Elsie Scheel was crowned the perfect woman by Cornell University in December of 1912. Before photoshop was even a thought The Times called Scheel “the most nearly perfect physical specimen of womanhood.” She also consumed beefsteak, never drank tea or coffee and was interested in cars, horticulture and was a suffragette.
Scheel, who was picked from a group of 400 Cornell women was 5ft. 7in. tall and weighed 171 pounds. It is safe to say that culture of 1912 held a very different ideal of female physical perfection than the one we see promoted today in the majority of women’s magazines, and in movies. In January 2010, blogger Kate Harding calculated what Scheel’s BMI would have been. She wrote:
Miss Elsie Scheel’s BMI would have been 26.8, placing her squarely in today’s dreaded “overweight” category. At Banana Republic, to pick a random contemporary store, she would wear a size 8 top, a 12/14 bottom, and probably a 12 dress with the bust taken in.
I wonder how being labeled a “perfect woman” in the newspapers affected Elsie’s life. Back about the time Ms. Scheel was born, Lillian Russell (American Actress and Singer b. 1861 d.1922) was considered the most beautiful woman in America.

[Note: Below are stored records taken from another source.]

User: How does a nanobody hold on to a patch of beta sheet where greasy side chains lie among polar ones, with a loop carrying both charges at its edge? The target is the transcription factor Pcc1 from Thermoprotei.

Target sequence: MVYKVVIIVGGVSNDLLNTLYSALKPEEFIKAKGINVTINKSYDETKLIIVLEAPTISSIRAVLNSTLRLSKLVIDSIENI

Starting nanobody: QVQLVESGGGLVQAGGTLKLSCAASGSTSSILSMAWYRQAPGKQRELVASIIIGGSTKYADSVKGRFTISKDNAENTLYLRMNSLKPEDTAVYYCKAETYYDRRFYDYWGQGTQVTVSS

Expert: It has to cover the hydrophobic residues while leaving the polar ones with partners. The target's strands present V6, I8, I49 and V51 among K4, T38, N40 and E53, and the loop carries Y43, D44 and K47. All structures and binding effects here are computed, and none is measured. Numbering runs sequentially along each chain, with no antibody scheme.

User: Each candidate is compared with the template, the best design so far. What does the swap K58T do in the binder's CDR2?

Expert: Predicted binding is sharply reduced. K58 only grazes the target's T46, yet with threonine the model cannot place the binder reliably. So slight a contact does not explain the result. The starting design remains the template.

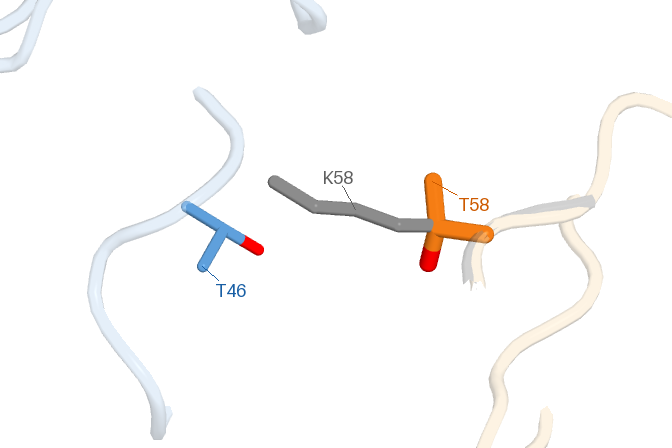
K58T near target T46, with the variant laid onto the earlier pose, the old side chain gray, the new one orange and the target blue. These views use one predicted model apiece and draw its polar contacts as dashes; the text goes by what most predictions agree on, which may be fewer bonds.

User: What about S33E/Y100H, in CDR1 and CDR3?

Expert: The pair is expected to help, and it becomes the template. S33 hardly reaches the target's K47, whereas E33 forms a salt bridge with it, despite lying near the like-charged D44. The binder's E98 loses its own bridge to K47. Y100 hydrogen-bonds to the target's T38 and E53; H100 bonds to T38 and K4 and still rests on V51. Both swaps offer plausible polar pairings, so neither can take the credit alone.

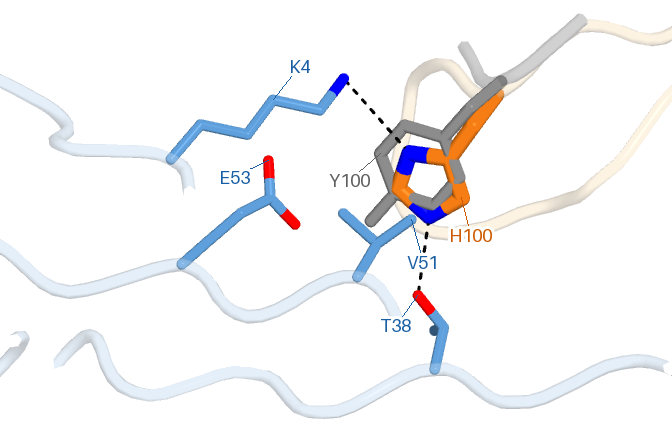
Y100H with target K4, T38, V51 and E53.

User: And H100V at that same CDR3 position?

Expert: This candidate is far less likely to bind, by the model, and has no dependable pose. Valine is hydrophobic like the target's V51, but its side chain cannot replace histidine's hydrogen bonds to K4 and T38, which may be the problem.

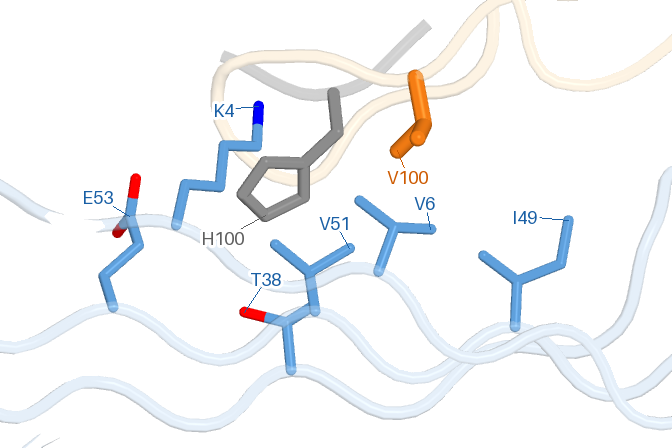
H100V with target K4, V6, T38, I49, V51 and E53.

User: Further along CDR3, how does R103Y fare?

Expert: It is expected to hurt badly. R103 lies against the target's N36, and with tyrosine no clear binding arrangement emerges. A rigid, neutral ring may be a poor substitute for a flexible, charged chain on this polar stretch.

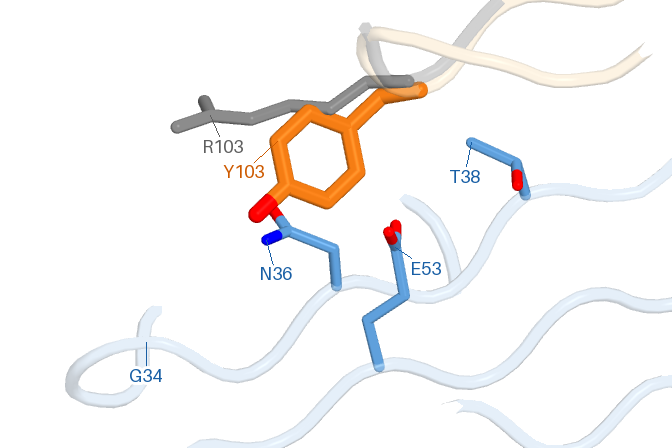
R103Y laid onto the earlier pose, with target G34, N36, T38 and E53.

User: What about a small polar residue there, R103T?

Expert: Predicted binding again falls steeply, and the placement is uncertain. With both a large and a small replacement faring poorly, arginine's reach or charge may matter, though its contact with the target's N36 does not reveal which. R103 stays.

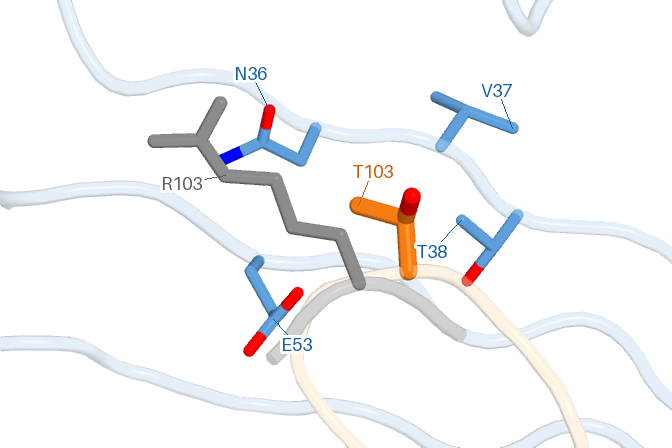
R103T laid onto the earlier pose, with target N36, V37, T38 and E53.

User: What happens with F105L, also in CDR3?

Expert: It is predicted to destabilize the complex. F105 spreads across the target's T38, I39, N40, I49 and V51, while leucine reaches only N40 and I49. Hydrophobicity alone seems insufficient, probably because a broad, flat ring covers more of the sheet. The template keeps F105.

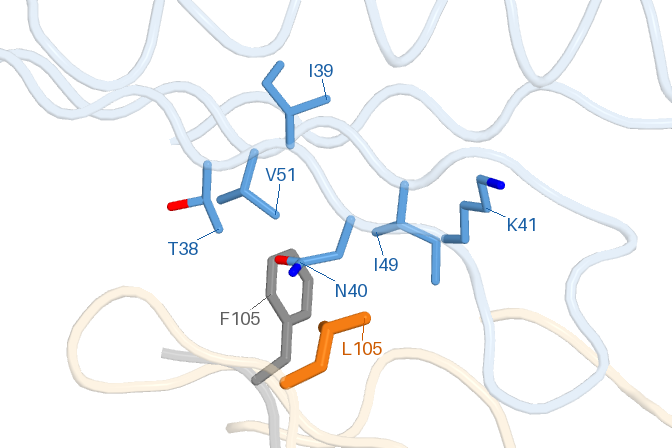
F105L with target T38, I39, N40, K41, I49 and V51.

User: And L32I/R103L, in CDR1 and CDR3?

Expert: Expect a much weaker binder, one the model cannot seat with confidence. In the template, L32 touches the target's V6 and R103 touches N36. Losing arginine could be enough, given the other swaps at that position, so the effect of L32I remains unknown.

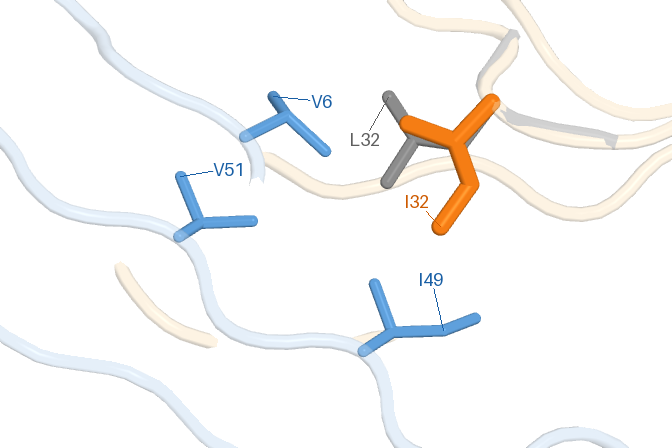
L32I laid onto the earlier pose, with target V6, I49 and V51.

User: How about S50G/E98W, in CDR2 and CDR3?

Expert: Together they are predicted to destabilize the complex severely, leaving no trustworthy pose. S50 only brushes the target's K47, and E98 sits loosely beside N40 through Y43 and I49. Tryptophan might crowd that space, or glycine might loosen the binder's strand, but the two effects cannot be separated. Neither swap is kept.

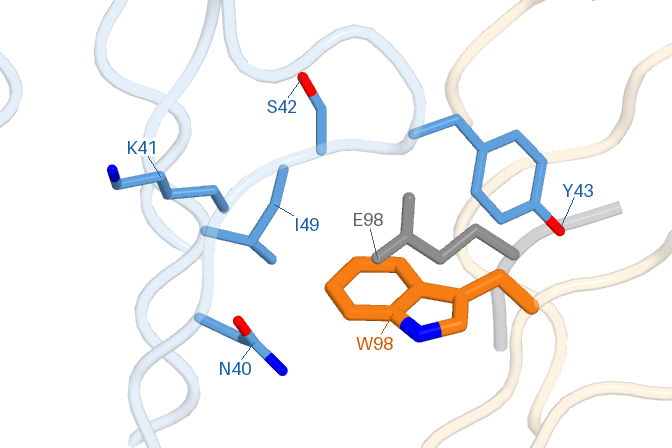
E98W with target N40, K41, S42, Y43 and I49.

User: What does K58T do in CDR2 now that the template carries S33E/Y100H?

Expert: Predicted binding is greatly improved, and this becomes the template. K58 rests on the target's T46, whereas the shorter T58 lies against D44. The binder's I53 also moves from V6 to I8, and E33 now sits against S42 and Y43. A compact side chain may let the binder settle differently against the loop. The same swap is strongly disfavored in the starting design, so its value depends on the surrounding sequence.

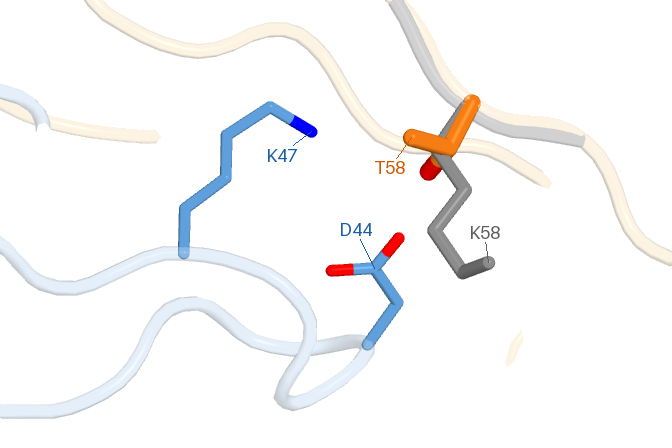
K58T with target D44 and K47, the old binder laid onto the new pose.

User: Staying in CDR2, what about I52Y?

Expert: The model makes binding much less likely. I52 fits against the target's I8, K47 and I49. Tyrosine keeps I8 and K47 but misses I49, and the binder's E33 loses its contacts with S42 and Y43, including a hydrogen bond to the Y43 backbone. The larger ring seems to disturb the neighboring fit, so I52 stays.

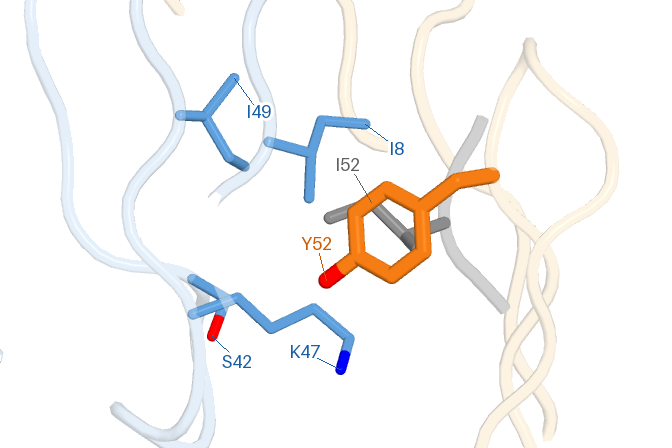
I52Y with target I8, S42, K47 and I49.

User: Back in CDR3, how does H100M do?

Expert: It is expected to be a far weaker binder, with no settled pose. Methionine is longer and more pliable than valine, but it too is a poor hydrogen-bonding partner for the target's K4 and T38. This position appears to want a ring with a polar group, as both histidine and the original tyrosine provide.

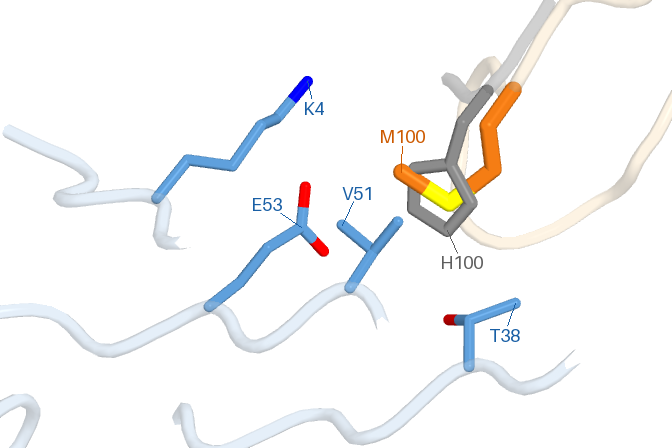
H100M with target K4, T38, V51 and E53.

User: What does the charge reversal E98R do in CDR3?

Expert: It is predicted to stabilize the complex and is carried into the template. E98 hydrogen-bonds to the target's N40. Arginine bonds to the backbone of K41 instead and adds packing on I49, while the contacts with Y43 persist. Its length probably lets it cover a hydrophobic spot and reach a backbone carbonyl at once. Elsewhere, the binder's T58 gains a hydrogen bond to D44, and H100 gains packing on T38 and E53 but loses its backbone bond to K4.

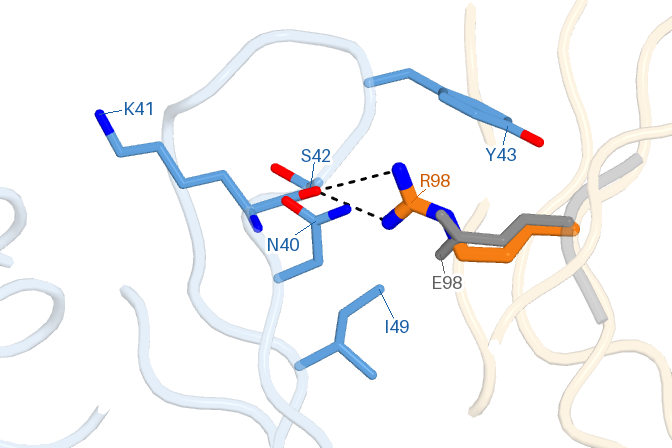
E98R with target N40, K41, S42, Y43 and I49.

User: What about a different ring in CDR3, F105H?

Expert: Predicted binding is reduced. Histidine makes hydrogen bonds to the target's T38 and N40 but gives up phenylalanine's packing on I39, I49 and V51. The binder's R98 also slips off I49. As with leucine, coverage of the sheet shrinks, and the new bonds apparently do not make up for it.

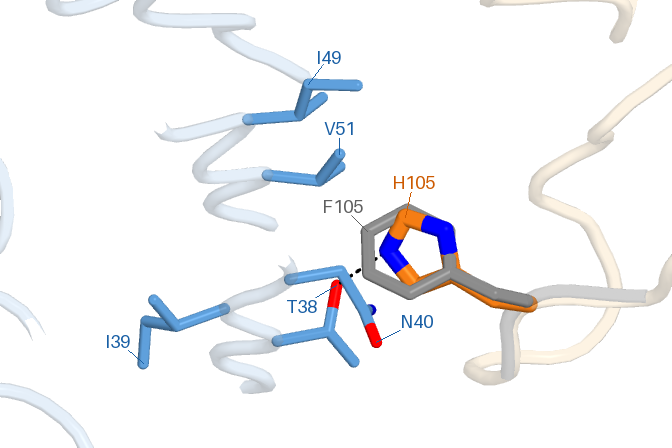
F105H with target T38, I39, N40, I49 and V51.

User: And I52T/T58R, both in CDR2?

At the height of her fame Russell was 5′ 6″ and weighed 180 lbs. Remember that, in 1912, “thin” equaled “sick.” The inference would have been that if someone was thin it was because they suffered from tuberculosis or some other incurable wasting disease. Fifteen years after that, the ideal woman was shorter and completely flat chested. Fast forward to 2012 and the general consensus among the “experts” would be:
“Poor girl. She desperately needs to lose at least 40 pounds”!
In my opinion the problem with some women today is that they all want to follow that “model body” or “teenager body” regimen. They aren’t even fat, yet, they feel they need to look like match sticks. In reality every woman is perfect and it doesn’t matter what your body size is. If you go to My Body Gallery and type in your weight and height you will see what normal women looks like.
Back in 1912 they didn’t have magazine covers with photoshopped women to create unreal expectations on men and other women. I honestly can’t wait to see “Miss Perfect 2015”
Will she be a size -5?
Beauty is in the eye of the beholder. After all, even the models we see in magazines wish they could look like their own images.